The recent market cycle has shown a tight correlation between crypto and tech stocks, despite many advocates pitching some forms of crypto as counter-cyclical investments. Does this surprise you? Does this undermine crypto advocates’ claims that digital assets are, in the long term, an effective hedge?
The digital asset that was supposed to go up in an inflationary environment is Bitcoin. Its failure to do so suggests that for the moment it is not really established as digital gold. Rather, it is a venture bet on the idea that it will become digital gold. Because Bitcoin trades like a venture asset, at least for now, it rises in risk-on periods and vice versa.
Total crypto market capitalization has more than halved since November 2021, according to data from CoinMarketCap. What might the history of financial bubbles tell us about this moment in digital assets? What are the historical corollaries?
The optimistic, and I think the best, corollary is the tech bust of 2000. Then, consumer internet companies that had built audiences by spending VC dollars on advertizing went into the tank: the dot-coms became dot-bombs. Some of those companies were indeed worthless and deserved to get washed out. But it turned out that many of them were merely early — the same ideas formed the basis for successful e-commerce in later years. If this analogy is the right one, the crypto ecosystem will come through better and stronger in a few years from now.
Some have argued that decentralized finance suffers from the same problems of complexity and opacity that afflicted shadow banking in the run-up to the global financial crisis. Is this a fair analogy? Might crypto risks trigger further disruption in traditional financial channels? By that same token, are US policymakers, particularly those at the Treasury and Federal Reserve, giving enough attention to digital asset markets?
On the eve of the financial crisis, in 2007, the global shadow banking system peaked at $62 trillion, according to a measure devised by the Financial Stability Board, which brings together central banks. This is fully twenty times larger than crypto was at its peak in 2021. So I think crypto remains too small to threaten the stability of the financial system. The recent collapse of Luna, which did not impact traditional finance, supports this view. The US government is therefore right to allow crypto to grow without excessive regulation. The innovation in DeFi could prove to be valuable for all of society. There is a public interest in allowing builders to build.

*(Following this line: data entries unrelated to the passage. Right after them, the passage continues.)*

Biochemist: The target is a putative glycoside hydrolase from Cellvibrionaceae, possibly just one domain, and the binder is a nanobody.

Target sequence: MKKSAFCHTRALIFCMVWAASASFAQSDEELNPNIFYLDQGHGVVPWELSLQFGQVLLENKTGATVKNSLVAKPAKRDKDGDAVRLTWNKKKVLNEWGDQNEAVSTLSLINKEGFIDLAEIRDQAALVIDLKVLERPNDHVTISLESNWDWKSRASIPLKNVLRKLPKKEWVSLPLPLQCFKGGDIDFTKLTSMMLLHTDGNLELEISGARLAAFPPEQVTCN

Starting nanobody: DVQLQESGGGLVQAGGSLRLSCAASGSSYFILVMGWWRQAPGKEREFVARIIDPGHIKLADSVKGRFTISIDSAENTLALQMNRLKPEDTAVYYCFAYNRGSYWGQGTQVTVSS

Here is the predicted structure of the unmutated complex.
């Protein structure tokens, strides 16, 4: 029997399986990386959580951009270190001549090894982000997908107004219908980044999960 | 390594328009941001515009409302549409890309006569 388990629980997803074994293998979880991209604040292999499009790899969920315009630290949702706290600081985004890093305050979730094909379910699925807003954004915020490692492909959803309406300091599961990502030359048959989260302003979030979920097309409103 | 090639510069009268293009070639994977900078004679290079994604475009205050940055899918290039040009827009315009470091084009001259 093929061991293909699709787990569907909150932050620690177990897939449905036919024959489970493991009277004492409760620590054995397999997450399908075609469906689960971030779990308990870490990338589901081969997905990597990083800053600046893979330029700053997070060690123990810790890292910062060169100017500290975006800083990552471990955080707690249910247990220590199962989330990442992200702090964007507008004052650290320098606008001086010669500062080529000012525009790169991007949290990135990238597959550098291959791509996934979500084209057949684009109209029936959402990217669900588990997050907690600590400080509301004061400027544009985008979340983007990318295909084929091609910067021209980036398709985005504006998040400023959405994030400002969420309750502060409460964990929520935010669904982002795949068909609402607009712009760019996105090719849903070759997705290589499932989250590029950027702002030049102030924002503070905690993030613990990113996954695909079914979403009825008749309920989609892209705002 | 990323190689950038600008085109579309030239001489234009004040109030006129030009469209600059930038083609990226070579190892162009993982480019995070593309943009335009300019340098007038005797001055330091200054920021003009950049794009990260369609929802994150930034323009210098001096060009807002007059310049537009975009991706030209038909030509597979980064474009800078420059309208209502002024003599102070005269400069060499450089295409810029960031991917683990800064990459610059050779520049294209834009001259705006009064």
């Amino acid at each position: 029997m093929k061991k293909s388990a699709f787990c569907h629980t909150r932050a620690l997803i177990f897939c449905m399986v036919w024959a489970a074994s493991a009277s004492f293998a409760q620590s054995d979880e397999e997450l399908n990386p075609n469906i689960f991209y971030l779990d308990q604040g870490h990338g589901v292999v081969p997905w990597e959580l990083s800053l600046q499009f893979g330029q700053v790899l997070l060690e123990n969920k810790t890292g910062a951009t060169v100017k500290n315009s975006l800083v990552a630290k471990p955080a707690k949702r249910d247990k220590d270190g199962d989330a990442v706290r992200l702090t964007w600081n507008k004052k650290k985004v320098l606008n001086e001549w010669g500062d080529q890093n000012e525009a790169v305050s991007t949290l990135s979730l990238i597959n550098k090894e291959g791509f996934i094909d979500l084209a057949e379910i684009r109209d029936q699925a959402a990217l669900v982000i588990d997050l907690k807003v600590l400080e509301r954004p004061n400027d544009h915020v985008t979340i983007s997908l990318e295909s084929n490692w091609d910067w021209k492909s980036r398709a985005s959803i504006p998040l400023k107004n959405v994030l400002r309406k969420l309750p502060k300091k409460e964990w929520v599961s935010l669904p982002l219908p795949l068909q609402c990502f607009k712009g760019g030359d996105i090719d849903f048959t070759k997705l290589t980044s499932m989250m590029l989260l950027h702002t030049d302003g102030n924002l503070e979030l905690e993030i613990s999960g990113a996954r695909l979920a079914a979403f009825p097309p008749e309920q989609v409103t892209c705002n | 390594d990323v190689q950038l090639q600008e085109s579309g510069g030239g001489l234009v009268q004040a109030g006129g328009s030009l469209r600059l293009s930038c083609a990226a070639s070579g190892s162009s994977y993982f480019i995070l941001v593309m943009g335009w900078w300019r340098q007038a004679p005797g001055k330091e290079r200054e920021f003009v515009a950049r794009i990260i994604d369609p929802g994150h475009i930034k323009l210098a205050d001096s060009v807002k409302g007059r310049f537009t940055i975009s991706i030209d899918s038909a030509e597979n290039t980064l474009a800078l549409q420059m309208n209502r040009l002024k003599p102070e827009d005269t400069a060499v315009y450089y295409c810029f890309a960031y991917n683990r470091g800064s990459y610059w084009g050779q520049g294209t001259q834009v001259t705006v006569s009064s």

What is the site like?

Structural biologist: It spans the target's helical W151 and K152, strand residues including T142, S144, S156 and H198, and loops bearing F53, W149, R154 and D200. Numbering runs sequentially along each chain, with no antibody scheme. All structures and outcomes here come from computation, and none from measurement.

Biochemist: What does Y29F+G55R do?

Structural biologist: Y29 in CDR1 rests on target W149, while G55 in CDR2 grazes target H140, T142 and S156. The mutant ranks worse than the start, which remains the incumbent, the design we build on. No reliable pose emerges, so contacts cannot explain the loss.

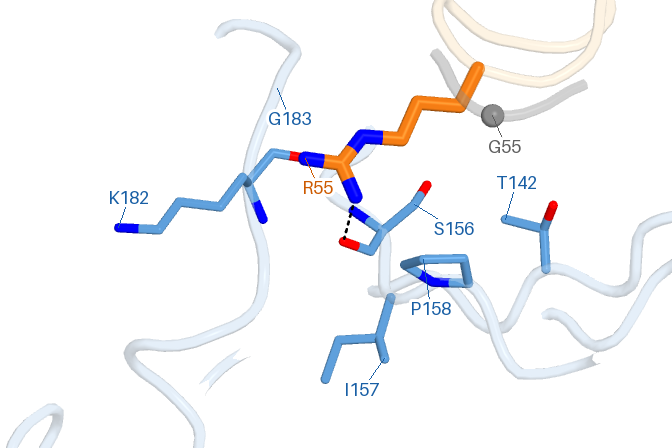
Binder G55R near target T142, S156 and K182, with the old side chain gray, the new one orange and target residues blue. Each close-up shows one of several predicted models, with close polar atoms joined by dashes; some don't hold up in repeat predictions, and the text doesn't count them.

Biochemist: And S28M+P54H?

What, in your view, is lacking in the discussion surrounding digital assets? What might policymakers, pundits, and investors be missing?
I’m struck by how people in traditional finance sometimes dismiss crypto wholesale, but also by how people in crypto seem indifferent to projects that attempt to bridge into the fiat system. Each side seems happy more or less to stick in its own lane. To me, hybrid projects that mix the advantages of crypto with traditional business models are exciting. An example is Braintrust, a marketplace that big corporates use to hire developers. Braintrust issues a token to incentivise users of the marketplace to bring in new participants and perform other services for the community. It’s an interesting model and I am excited to see how it plays out.